**Required action**.
Could you please return each line of the data that has the word "domain"?

Records from a dataset
- Opening Delimiter -

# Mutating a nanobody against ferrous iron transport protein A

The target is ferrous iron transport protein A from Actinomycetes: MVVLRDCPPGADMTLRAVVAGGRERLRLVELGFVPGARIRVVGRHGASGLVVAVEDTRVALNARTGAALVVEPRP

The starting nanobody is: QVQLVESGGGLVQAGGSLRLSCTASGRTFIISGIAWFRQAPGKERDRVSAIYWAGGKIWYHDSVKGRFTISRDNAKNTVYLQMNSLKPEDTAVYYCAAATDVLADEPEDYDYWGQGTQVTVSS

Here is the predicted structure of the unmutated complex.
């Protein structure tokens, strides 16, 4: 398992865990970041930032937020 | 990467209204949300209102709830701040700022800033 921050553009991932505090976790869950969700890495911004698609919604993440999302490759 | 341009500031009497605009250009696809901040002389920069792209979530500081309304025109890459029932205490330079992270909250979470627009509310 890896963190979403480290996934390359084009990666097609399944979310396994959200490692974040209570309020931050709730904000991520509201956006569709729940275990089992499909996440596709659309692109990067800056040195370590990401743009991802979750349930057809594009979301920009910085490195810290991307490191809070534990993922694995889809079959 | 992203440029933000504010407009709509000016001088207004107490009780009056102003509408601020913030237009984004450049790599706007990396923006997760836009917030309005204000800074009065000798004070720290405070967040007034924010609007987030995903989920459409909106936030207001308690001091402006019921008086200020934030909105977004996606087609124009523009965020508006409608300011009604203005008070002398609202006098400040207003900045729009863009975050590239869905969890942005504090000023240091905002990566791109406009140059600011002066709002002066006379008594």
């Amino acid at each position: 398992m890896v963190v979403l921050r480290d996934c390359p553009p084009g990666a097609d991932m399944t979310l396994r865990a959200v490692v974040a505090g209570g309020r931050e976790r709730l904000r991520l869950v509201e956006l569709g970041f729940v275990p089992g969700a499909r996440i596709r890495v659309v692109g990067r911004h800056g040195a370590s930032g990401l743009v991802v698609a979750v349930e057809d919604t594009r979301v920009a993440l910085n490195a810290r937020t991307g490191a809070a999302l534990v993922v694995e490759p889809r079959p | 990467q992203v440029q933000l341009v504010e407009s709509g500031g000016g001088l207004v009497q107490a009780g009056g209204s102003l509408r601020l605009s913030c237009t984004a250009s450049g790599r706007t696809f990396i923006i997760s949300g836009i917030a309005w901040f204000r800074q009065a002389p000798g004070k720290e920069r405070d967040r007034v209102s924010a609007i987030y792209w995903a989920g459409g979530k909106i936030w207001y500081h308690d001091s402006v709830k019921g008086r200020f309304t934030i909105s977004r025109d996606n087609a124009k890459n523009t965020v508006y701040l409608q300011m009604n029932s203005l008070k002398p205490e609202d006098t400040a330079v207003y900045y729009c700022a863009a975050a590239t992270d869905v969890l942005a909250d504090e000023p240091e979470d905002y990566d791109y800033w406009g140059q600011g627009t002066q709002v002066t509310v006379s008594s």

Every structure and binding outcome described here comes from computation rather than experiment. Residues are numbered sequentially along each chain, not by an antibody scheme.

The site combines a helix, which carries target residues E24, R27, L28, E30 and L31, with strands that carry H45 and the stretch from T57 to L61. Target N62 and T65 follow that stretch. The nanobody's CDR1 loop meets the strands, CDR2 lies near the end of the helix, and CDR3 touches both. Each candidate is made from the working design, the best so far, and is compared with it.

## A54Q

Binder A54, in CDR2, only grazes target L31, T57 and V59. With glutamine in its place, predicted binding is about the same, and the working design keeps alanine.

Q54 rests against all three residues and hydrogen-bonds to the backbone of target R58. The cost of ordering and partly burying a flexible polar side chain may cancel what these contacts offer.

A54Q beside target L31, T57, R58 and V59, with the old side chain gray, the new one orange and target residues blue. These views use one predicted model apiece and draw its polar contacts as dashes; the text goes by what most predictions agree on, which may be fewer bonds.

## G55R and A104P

- Closing Delimiter -
- Opening Delimiter -

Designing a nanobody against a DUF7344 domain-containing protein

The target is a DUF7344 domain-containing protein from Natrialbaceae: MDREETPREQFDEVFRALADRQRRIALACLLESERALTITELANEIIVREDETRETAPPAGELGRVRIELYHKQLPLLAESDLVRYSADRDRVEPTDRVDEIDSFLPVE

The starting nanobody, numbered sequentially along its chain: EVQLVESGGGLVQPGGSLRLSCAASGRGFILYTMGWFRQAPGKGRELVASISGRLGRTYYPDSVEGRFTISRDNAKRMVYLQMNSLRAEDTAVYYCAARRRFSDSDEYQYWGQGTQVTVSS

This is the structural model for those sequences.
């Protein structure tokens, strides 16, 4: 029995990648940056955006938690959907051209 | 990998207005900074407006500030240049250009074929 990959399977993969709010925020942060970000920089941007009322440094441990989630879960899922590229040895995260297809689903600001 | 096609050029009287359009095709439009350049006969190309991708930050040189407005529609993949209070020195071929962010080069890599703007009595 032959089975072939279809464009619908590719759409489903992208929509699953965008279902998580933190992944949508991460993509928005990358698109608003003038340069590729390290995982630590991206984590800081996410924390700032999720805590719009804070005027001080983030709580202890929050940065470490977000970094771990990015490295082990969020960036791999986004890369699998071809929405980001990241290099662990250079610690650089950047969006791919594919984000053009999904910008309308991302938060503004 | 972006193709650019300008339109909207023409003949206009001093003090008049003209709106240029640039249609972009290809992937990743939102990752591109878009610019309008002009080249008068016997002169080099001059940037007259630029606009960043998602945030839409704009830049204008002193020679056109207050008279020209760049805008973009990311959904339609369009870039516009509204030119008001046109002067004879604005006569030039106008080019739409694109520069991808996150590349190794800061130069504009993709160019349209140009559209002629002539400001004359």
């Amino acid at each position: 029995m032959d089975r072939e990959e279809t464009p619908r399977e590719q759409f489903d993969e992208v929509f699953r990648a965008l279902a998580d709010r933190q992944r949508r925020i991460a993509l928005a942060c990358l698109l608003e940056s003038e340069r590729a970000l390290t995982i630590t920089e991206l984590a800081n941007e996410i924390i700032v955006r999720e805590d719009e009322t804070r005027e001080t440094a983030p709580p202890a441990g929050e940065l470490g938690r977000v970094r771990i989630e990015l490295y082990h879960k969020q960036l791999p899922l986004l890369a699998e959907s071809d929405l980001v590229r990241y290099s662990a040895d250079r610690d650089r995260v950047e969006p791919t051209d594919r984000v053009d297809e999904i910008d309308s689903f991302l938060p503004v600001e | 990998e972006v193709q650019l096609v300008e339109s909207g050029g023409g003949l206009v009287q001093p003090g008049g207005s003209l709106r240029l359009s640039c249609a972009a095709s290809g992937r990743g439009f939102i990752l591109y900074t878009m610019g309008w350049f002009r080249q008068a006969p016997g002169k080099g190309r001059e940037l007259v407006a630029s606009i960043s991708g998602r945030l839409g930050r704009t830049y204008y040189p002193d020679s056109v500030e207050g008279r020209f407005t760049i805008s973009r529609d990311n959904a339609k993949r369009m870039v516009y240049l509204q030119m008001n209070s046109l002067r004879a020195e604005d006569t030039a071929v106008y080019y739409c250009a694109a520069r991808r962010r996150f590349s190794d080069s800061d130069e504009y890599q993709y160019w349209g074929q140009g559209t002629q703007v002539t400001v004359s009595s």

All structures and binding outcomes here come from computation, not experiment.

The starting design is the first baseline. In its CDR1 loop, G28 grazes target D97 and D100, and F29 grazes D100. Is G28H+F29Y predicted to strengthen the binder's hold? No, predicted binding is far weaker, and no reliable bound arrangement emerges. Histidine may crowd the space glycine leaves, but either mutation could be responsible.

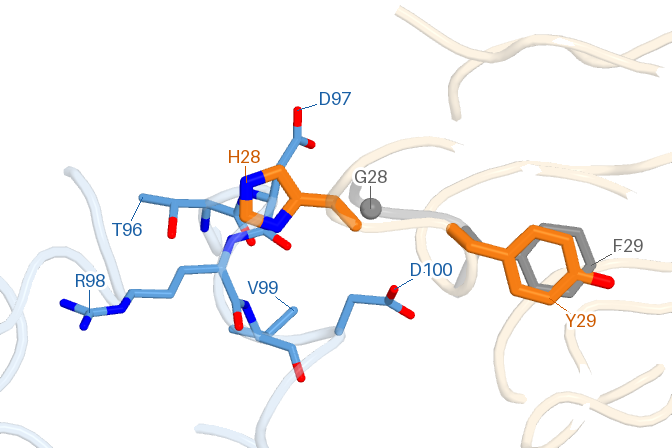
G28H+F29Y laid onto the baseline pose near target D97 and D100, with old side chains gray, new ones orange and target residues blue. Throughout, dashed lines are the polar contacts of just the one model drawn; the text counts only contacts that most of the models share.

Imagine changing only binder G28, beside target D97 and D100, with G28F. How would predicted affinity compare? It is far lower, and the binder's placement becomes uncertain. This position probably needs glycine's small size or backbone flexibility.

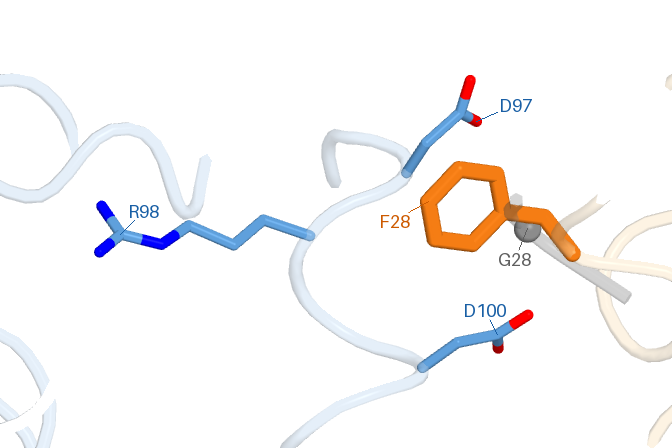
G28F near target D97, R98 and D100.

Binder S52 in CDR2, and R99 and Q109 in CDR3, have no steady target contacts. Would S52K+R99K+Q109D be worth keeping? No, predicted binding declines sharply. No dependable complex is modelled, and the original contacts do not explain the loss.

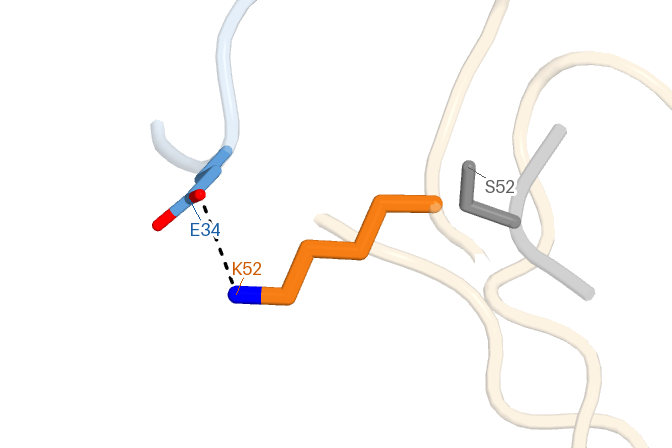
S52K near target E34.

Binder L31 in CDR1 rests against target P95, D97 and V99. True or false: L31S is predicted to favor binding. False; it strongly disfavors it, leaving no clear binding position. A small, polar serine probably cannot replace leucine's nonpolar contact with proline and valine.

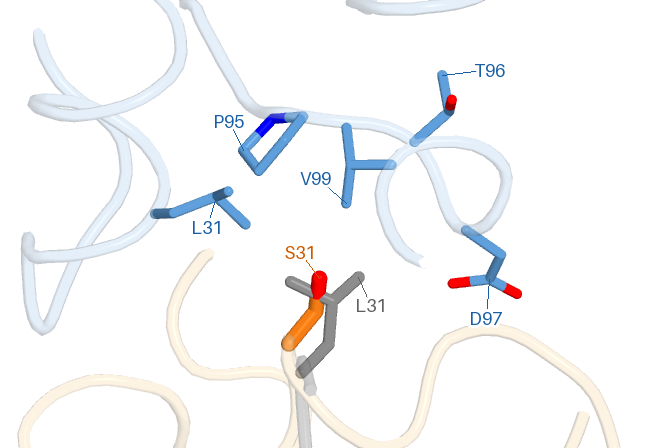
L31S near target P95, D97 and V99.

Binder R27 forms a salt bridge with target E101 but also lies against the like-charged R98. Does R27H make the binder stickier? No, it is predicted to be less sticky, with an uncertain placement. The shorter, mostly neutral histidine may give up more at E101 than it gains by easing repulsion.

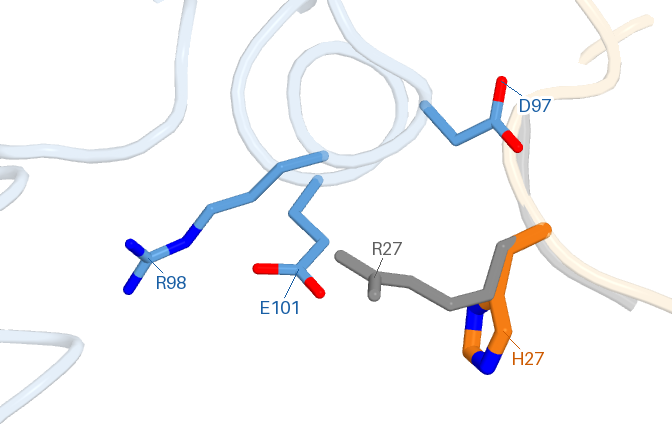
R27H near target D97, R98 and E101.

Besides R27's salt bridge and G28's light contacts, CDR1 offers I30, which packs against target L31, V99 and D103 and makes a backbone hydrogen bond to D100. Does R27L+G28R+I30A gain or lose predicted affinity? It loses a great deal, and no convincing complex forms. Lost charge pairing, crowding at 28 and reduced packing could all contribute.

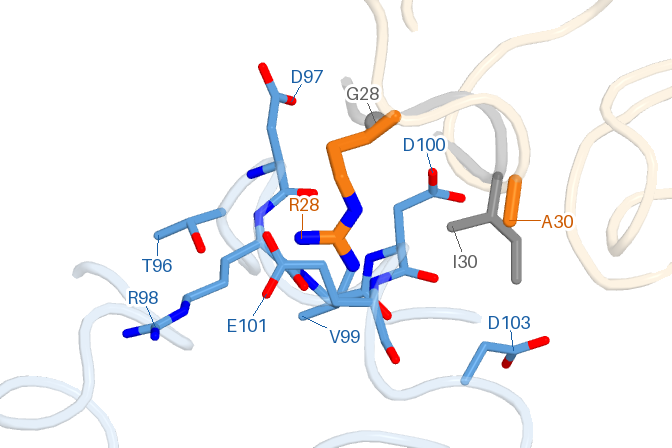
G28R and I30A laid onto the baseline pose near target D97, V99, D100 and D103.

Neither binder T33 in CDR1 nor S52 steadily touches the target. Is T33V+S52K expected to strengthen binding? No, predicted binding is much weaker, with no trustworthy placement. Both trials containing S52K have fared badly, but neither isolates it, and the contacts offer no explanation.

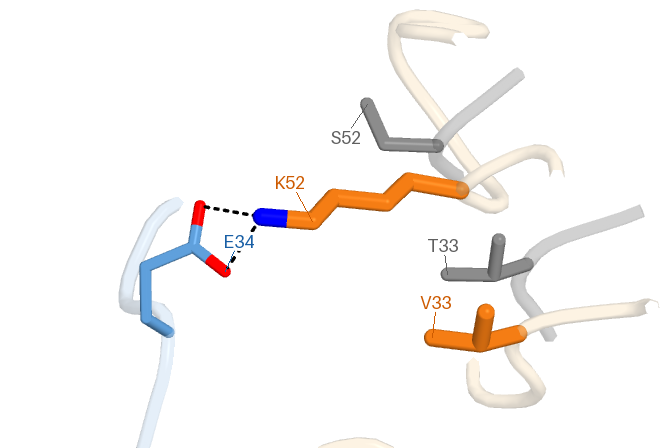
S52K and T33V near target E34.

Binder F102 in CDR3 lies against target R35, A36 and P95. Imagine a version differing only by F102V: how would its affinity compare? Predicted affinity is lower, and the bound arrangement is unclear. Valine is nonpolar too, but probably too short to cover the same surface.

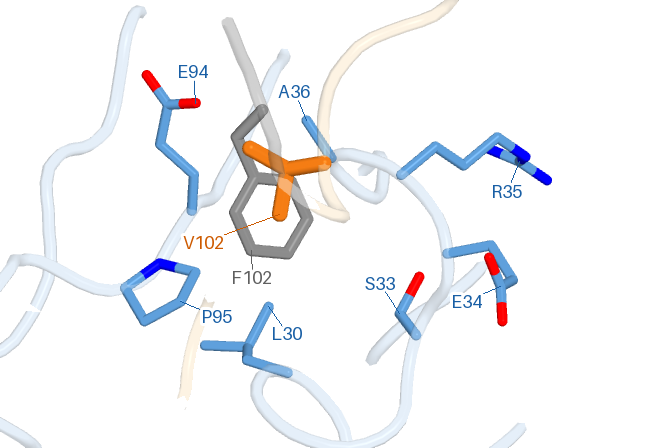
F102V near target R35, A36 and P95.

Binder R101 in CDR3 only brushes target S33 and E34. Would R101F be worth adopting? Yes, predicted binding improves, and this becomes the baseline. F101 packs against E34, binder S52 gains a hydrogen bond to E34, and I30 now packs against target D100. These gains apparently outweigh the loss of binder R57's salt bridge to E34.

- Closing Delimiter -

**Response to the task**.
Designing a nanobody against a DUF7344 domain-containing protein
The target is a DUF7344 domain-containing protein from Natrialbaceae: MDREETPREQFDEVFRALADRQRRIALACLLESERALTITELANEIIVREDETRETAPPAGELGRVRIELYHKQLPLLAESDLVRYSADRDRVEPTDRVDEIDSFLPVE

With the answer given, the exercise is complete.